HLT: With that in mind, do you expect any backlash?

Chen: If we see backlash, it’s more likely going to involve the first executive order. Its reference to school sports has already been seized on by some portions of the far-right media to fearmonger around the idea that this is the destruction and end to women in sports. In fact, on the international and the national level, entities like the International Olympic Committee, and the NCAA [National Collegiate Athletic Association] have had a policy of allowing transgender female athletes to compete with women when they meet certain medical thresholds for at least half a decade. And so, although this issue is now starting to hit the public consciousness, transgender women athletes have been competing at the national and international levels for a number of years, and they have done so without “the destruction of women’s sports.”

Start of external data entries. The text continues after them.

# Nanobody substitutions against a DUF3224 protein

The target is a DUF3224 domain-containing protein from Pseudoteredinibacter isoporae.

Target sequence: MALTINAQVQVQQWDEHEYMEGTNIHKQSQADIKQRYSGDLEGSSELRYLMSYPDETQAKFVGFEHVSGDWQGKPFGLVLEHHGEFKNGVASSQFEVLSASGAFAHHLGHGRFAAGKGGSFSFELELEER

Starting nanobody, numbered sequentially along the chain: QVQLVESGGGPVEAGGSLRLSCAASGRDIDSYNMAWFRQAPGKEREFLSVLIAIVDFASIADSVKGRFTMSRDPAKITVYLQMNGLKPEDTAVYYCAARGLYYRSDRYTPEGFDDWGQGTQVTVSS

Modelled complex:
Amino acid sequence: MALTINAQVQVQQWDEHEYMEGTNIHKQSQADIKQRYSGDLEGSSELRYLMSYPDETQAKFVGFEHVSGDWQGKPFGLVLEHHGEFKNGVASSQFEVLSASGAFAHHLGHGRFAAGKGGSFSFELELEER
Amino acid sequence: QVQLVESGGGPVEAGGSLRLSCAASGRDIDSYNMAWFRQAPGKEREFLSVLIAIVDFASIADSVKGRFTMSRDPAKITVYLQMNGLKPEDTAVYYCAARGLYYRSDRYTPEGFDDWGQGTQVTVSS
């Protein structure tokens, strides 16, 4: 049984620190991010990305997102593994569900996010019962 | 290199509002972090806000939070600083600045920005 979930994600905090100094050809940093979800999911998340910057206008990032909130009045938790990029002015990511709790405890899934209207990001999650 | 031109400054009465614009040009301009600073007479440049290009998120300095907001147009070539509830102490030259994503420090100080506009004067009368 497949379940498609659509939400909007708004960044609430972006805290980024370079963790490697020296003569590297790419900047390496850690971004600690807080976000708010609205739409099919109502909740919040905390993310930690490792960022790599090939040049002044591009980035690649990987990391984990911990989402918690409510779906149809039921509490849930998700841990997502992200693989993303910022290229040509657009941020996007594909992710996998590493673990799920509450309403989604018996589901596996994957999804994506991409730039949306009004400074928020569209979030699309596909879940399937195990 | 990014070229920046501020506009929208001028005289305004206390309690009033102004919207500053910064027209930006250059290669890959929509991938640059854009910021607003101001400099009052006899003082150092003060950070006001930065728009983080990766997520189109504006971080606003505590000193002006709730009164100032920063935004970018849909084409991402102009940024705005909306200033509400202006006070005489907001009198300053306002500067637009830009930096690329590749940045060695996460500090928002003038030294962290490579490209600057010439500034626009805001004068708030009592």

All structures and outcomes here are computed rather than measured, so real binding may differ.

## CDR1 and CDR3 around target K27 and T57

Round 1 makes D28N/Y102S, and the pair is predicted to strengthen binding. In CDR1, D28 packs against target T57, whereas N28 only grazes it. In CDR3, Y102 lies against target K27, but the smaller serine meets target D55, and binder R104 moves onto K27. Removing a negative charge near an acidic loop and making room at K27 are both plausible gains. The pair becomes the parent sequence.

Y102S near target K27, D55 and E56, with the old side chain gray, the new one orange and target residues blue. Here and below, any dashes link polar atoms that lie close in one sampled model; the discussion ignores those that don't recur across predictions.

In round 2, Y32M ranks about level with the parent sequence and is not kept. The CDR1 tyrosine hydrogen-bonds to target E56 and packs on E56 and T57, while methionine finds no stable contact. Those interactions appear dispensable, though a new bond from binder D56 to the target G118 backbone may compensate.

I think there will be a lot of implementation details that need to occur. There are some complicated policy questions. But at the same time, a lot of the backlash in the sports context, reminds me of the backlash in the context of transgender people using restrooms. A lot of people are initially concerned because they don’t know very much about the issue, and they don’t have a very good understanding of the effect of medical treatment on transgender people in terms of how transgender people present themselves in real life. So, although it is a contentious issue, I’m optimistic over time that a lot of the fear and the concern will dissipate, as they see that we can craft policies that are fair and equitable, and that allow for people to equally participate in sports, regardless of whether they are cisgender or transgender.

HLT: How do these orders impact the legal work that you and the clinic might pursue?

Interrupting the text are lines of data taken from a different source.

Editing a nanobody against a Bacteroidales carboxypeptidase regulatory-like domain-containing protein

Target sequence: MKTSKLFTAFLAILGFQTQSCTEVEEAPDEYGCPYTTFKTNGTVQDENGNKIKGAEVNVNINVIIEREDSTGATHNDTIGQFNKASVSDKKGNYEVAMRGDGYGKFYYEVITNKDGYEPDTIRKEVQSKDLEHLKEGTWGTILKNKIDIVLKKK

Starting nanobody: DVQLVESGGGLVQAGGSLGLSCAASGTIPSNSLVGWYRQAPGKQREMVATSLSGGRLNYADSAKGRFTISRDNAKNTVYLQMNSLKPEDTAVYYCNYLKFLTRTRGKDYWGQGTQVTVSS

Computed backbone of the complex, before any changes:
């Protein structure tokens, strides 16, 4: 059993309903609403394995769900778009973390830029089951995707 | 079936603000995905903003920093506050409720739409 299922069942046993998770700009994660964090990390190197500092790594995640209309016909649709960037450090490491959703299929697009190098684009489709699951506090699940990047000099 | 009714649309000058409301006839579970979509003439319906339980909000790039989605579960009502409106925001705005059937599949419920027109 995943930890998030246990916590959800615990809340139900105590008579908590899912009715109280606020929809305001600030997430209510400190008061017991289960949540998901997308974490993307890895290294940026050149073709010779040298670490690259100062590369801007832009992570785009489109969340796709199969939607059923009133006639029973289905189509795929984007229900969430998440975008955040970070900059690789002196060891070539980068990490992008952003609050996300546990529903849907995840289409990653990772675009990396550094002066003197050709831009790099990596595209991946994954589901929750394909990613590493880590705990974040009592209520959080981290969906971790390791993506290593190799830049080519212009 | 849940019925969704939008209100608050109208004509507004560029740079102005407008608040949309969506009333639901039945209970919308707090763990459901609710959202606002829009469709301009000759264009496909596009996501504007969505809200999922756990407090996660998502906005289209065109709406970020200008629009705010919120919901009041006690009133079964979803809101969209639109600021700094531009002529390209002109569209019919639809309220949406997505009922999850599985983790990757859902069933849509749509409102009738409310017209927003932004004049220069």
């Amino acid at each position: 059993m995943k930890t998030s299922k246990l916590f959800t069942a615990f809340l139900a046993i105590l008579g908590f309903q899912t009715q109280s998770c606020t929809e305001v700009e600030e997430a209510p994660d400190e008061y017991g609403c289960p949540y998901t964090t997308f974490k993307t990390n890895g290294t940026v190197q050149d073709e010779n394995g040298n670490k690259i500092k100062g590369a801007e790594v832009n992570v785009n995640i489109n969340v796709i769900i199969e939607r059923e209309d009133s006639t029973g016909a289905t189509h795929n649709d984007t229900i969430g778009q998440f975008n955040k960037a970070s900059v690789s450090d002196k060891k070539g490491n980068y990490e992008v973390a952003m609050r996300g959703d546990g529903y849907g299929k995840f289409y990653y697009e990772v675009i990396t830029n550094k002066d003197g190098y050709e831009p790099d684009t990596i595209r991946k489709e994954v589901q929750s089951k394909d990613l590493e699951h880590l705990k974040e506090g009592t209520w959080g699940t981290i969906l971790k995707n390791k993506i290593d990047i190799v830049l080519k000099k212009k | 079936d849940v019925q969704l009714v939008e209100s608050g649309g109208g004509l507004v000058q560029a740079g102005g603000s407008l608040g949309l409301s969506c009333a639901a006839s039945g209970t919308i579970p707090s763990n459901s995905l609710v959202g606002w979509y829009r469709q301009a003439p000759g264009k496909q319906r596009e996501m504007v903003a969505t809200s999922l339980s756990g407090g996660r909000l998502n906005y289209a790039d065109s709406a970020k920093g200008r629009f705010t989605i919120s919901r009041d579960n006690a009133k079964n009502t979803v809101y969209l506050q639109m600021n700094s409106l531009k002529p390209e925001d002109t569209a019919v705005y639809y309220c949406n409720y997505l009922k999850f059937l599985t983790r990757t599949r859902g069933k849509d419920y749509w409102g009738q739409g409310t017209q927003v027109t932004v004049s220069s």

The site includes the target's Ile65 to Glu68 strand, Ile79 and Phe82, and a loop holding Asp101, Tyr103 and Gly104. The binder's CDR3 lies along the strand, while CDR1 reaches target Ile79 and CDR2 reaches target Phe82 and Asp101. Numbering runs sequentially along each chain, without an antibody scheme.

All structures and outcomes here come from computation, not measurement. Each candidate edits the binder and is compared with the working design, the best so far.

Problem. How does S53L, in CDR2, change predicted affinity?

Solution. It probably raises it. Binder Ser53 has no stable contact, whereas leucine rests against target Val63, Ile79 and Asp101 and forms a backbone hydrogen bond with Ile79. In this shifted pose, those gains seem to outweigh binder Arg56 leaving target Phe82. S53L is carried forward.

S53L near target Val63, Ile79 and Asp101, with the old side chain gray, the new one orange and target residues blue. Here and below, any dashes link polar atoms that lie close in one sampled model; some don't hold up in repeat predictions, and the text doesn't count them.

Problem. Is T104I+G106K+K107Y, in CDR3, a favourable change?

Chen: Having been able to put some of those controversies to rest enables us to look forward and have more of an affirmative agenda. It frees up resources for the battles where state legislatures are trying to restrict rights, especially targeting transgender youth. But I think that we can look beyond that to think about, what are the other ways that LGBTQ Americans continue to suffer disproportionately to other types of Americans?

The way I like to of describe this is that the LGBTQ civil rights movement is moving from being a first-generation civil rights movement into a second-generation civil rights movement. And what I mean by that is that a first-generation civil rights movement is really focused on even just getting those protections on the books, getting the law to recognize that we shouldn’t be discriminated against. And that is a huge victory. Effectively, what it means is that, for example, in the case of Bostock, we are now considered to have the same rights under the 1964 Civil Rights Act as other Americans. But I will also note that those protections have been in place for other categories since 1964, and yet we still have this huge amount of discrimination, especially against Black and brown Americans. And that is a really systemic problem in our society that we really started to recognize and grapple with more over recent years, especially over the course of 2020. And what we’re recognizing is that equality on paper is one thing, and it’s very important, but then equality when it comes to what people are actually experiencing day to day on the ground is another thing.

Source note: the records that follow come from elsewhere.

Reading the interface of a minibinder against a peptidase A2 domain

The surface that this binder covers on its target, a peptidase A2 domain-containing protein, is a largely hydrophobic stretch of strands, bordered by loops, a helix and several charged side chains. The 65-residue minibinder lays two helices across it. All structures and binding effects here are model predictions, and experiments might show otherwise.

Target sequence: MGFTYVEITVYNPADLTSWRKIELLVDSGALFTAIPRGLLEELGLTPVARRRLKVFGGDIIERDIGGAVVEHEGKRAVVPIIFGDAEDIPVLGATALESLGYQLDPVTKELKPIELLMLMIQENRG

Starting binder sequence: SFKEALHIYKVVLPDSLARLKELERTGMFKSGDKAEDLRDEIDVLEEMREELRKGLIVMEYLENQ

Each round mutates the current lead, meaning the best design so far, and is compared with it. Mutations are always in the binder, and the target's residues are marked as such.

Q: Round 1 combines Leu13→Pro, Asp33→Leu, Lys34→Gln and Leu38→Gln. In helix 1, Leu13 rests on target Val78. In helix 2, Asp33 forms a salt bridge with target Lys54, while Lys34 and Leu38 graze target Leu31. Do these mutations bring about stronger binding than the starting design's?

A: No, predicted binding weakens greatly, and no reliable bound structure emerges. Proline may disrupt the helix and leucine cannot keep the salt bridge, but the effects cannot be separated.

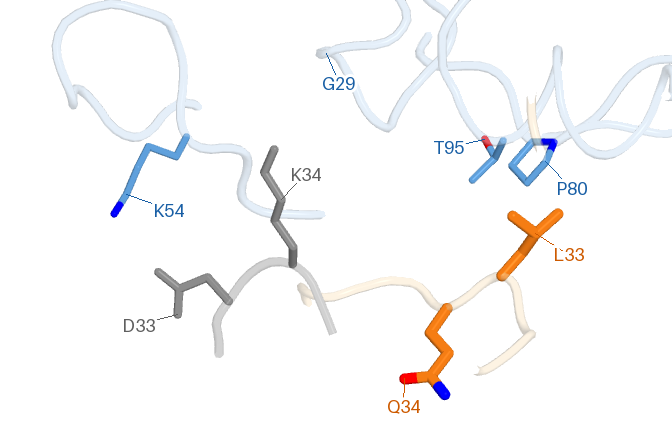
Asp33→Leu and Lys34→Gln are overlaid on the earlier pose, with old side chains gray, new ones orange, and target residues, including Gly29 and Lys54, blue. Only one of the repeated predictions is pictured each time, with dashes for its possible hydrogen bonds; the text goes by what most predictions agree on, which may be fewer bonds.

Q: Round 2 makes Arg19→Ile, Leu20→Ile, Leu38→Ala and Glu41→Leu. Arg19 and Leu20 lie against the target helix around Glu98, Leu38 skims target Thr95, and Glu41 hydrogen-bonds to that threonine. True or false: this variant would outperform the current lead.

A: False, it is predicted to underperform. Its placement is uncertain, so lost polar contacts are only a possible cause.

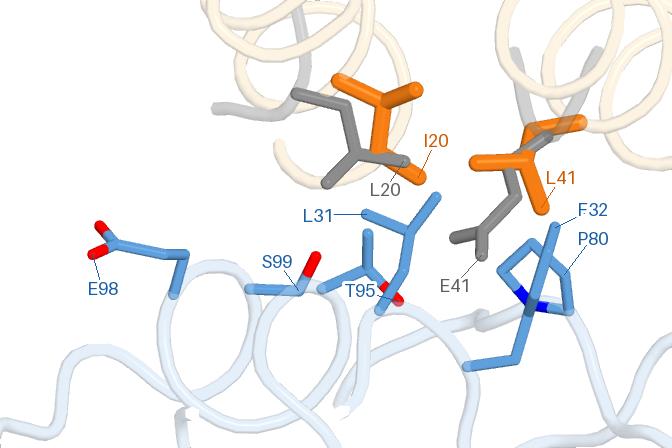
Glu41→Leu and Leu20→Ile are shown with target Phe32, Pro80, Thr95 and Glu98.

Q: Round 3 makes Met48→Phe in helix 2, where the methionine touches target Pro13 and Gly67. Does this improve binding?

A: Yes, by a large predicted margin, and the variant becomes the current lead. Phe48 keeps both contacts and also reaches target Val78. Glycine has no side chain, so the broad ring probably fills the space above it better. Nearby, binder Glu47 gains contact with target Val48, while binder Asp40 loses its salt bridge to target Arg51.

And so, I think what we are going to see over the next four or five years is a focus on the ways in which there are systemic discrimination against LGBTQ people, and especially LGBTQ people who are also part of our other marginalized groups. You can see it in the rates of homelessness, of poverty, of underemployment, of violence, and of suicidality across the population. We need to think about how we can make legal guarantees real for people, and we need to educate people so that they have these protections. Of course, we should celebrate these executive orders and that there is this formal recognition from the federal government that we don’t discriminate as a societal value. But making that real is the task for the foreseeable future.

This interview has been edited for length.